» ACTIVITY
Transcribe the stretch of entries below from the line with "Substitutions p.Leu3Ala and p.Leu6Lys near" through the line with "Designer: A large", exactly and with both ends included; leave out all other lines.

○ ○ ○ ○ ○

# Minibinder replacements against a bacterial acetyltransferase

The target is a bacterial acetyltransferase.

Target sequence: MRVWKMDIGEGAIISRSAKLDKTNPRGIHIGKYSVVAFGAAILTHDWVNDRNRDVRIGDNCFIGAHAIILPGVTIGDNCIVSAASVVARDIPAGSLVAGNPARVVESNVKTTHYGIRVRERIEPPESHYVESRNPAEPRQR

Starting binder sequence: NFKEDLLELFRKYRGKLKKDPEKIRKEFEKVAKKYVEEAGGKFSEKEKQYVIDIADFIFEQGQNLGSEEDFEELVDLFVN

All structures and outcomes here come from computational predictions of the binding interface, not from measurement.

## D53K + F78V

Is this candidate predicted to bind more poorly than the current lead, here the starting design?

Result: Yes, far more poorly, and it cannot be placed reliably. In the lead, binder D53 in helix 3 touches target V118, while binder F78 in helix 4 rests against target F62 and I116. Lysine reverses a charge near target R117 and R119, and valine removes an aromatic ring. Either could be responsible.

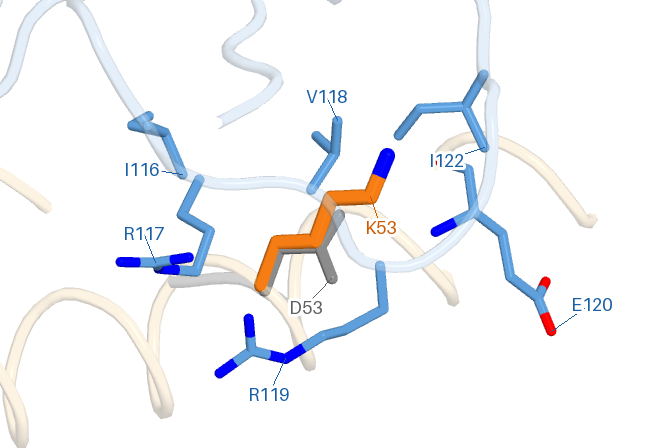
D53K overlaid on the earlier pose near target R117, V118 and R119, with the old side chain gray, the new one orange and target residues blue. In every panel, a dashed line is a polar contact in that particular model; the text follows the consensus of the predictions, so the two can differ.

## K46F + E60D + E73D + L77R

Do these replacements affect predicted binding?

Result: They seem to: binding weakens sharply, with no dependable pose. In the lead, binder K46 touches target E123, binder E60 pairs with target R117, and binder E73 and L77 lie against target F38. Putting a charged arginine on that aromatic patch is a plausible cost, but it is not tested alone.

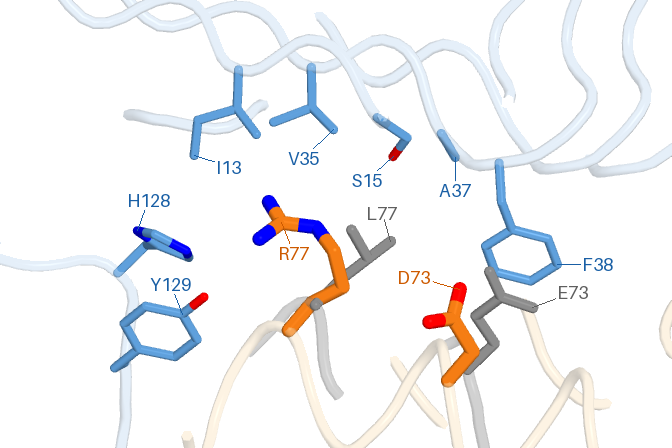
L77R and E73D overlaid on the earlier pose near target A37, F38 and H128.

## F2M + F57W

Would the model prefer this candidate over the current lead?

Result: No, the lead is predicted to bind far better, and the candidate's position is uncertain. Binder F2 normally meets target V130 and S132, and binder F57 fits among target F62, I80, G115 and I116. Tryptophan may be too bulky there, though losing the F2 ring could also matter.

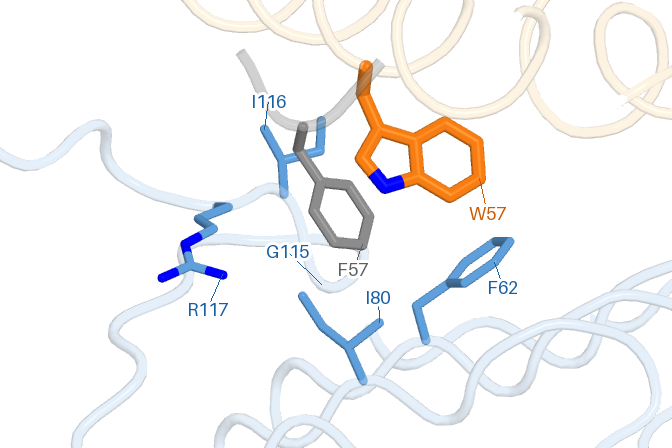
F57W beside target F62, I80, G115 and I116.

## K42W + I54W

○ ○ ○ ○ ○

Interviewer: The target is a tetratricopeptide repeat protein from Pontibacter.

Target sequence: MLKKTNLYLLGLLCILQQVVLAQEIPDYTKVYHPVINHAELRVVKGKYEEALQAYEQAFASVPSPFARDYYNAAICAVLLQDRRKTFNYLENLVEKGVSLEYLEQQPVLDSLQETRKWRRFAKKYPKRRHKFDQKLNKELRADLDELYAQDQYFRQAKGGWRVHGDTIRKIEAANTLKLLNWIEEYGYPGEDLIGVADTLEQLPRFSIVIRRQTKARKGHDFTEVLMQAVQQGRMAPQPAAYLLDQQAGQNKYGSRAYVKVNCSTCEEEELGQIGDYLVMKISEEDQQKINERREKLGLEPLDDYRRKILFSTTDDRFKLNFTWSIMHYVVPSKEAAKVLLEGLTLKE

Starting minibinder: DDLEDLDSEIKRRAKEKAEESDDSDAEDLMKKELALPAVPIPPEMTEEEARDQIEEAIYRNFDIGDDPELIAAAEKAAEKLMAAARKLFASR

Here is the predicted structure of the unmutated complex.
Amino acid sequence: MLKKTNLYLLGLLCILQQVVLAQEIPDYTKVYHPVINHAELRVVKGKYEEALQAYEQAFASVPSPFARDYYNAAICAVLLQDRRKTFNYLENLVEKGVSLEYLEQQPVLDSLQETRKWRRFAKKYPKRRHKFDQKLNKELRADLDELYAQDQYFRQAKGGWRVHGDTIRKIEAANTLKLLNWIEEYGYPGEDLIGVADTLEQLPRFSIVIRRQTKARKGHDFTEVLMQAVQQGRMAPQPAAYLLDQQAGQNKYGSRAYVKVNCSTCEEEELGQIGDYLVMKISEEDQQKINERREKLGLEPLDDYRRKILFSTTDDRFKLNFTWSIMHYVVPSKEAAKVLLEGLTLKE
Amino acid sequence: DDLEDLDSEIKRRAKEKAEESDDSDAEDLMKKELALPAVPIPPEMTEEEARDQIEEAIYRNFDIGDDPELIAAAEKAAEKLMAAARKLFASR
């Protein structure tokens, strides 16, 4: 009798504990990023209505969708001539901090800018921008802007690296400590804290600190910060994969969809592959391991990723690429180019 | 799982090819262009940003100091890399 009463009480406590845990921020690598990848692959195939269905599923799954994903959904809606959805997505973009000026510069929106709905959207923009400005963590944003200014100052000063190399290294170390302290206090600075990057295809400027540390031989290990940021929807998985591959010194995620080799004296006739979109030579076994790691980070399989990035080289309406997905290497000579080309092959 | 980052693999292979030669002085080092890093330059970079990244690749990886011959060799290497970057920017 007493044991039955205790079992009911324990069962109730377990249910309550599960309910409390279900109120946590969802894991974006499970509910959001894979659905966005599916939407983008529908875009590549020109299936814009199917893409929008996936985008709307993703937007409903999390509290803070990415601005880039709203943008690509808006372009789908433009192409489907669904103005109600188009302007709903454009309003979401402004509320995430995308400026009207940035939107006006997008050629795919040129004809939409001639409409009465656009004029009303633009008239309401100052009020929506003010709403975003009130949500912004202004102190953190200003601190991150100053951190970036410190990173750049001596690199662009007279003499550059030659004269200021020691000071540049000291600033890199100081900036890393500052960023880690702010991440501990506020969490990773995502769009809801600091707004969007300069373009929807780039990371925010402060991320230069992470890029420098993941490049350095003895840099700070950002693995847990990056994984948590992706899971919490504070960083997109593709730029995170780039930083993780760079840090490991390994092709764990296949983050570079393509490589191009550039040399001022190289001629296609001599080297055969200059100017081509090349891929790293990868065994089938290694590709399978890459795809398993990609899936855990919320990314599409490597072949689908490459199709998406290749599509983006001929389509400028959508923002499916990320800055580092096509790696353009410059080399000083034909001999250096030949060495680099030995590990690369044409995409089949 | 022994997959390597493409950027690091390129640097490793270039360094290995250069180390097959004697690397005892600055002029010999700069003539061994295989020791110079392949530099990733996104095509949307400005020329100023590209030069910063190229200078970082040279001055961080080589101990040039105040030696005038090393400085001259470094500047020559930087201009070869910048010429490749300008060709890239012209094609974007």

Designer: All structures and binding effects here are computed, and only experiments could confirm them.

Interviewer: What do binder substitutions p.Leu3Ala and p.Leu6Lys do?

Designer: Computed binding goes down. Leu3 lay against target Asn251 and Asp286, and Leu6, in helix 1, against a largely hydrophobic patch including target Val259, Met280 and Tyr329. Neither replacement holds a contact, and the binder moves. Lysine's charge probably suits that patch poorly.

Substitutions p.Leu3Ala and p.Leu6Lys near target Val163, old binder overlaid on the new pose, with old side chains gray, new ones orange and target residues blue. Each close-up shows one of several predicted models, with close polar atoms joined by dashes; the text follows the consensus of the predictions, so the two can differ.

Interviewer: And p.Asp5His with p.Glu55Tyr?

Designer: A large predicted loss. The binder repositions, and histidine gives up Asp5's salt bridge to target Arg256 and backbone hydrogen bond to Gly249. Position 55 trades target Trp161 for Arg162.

○ ○ ○ ○ ○

» YOUR SOLUTION
Substitutions p.Leu3Ala and p.Leu6Lys near target Val163, old binder overlaid on the new pose, with old side chains gray, new ones orange and target residues blue. Each close-up shows one of several predicted models, with close polar atoms joined by dashes; the text follows the consensus of the predictions, so the two can differ.

Interviewer: And p.Asp5His with p.Glu55Tyr?

Designer: A large predicted loss. The binder repositions, and histidine gives up Asp5's salt bridge to target Arg256 and backbone hydrogen bond to Gly249. Position 55 trades target Trp161 for Arg162.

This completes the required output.